Une scène caractérise parfaitement cette idée. Lorsque la bande d’amis se retrouve en boîte, chaque personnage profite à sa manière de sa soirée, le plus souvent par la danse et les baisers dans une ambiance enivrante magnifiée par une musique techno sublime. Même dans ces moments, Amin reste en retrait, sourire aux lèvres, en observant Ophélie se déhancher sur la musique. On ne sait pas comment cette scène de 20 minutes se termine, on ne peut que supposer et c’est là l’une des forces du film.
Abdellatif Kechiche ne juge jamais ses personnages, il décrit de manière simple leurs comportements, leurs ambivalences ainsi que leurs défauts, sources de chagrin, de dégoût mais aussi de joie.
Vitalité et liberté
Le film est empreint de vie et de bonheur. Forme d’ode à la jeunesse, Mektoub, My Love décrit le quotidien vacancier de jeunes adultes souhaitant s’amuser.
« Allez vous amuser ». Voilà ce que répète le plus souvent la mère d’Amin. Les jeunes sont libres de faire ce qu’ils veulent sans contraintes, souvent dans l’extravagance et la débauche, mais au moins ils s’amusent entre eux.
Le spectateur peut facilement se reconnaître dans cette aventure, chronique des vacances de n’importe quel jeune.

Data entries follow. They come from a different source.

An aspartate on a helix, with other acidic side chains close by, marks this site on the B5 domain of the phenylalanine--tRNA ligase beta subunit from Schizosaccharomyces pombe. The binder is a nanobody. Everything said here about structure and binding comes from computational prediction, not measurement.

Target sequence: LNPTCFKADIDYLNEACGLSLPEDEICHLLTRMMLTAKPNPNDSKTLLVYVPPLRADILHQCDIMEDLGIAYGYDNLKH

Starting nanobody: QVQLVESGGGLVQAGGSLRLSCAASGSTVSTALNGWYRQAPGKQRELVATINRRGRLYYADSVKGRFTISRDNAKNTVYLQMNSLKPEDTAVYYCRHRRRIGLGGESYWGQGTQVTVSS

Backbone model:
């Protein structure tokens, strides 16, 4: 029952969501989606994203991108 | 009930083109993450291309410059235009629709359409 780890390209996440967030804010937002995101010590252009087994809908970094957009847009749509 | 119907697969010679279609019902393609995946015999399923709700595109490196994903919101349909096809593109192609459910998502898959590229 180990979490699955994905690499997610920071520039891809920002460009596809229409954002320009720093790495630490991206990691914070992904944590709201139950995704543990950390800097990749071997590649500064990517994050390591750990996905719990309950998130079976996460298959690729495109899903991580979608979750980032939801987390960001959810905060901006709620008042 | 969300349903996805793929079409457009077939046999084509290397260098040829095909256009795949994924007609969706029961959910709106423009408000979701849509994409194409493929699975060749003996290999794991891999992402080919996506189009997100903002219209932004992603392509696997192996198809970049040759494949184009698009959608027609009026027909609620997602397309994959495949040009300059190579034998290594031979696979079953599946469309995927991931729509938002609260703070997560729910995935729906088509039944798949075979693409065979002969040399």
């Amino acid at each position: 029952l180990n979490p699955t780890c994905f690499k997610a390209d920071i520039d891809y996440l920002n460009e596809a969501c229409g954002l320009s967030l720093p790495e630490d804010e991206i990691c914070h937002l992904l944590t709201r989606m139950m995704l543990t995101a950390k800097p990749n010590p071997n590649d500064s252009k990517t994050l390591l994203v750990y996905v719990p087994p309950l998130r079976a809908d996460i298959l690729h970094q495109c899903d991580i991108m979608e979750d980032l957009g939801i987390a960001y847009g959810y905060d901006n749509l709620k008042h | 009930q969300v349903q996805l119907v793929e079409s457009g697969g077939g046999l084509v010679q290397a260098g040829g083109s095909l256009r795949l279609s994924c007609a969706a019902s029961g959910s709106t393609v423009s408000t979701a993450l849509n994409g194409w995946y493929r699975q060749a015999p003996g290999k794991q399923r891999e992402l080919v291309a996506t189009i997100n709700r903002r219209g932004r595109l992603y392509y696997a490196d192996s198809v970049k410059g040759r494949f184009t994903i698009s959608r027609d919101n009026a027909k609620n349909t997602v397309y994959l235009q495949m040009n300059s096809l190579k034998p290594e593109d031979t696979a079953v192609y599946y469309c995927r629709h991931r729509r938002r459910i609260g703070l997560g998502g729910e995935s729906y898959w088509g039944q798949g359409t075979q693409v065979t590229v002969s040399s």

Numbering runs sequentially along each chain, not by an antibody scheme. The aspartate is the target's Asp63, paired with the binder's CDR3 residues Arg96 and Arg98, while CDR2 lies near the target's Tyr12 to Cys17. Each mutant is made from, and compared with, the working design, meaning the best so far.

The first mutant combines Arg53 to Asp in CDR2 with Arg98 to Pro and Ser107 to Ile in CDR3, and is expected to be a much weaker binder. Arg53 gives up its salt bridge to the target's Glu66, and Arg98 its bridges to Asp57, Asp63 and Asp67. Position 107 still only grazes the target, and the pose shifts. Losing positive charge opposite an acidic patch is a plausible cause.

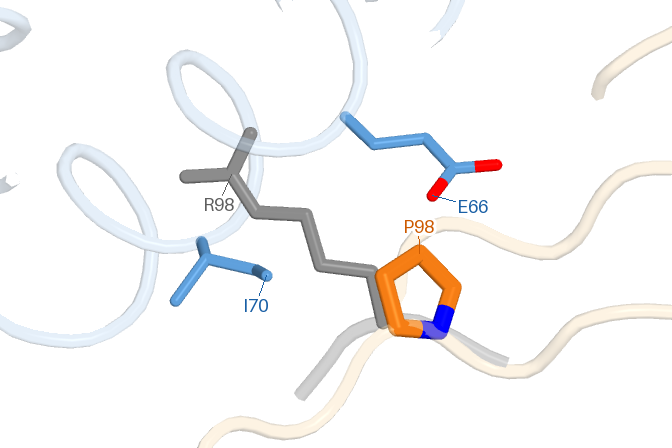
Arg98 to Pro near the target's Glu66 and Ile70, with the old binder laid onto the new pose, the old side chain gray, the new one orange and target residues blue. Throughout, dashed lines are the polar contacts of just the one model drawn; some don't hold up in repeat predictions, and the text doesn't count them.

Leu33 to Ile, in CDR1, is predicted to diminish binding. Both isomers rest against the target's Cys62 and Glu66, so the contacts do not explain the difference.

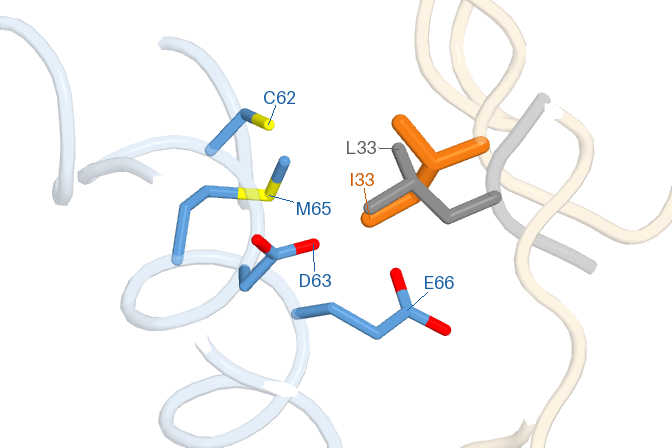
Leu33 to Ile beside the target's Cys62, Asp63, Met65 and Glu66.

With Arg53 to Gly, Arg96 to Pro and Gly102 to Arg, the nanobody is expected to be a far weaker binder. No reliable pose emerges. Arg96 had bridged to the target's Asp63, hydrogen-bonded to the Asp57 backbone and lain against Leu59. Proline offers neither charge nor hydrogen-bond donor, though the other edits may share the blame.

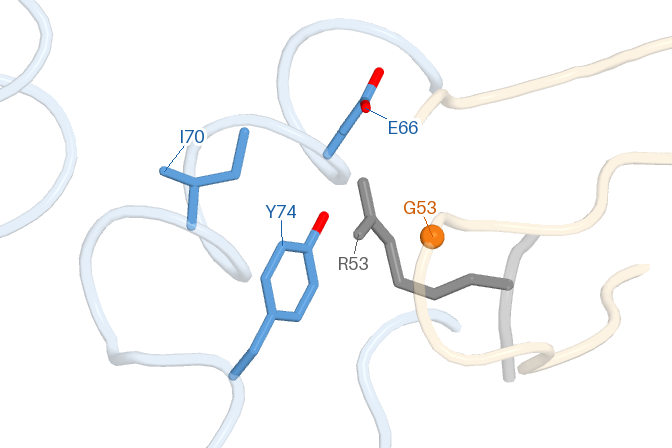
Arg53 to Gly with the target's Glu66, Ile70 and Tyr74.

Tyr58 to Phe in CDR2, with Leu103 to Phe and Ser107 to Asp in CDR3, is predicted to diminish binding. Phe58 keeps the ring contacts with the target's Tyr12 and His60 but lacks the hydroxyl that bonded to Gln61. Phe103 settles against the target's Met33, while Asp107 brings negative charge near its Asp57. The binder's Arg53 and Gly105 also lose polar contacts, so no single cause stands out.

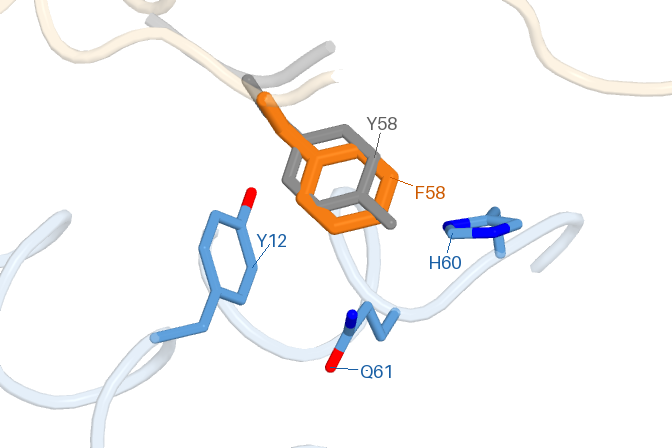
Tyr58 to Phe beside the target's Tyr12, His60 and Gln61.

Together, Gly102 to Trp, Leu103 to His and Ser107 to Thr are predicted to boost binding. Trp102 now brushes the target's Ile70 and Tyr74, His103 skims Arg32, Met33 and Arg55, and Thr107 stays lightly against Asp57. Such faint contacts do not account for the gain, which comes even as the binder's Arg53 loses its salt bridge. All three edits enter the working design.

La scène de l’accouchement d’une chèvre, immortalisée par Amin, toujours dans une position d’observateur, révèle en toute discrétion l’essence même du film. D’une beauté sidérante, elle contraste parfaitement avec l’extravagance ambiante d’une partie des personnages qui exprime simplement leur amour de la vie d’une autre façon.
Choquant, apaisant, intriguant, déroutant, Mektoub, My Love-Canto Uno est tout cela à la fois. Mais il est avant tout un grand film, injustement boudé par l’académie des Césars. Hymne à la liberté et aux plaisirs de la vie, il restera comme un grand moment de cinéma de l’année 2018 qui augure une suite tout aussi alléchante.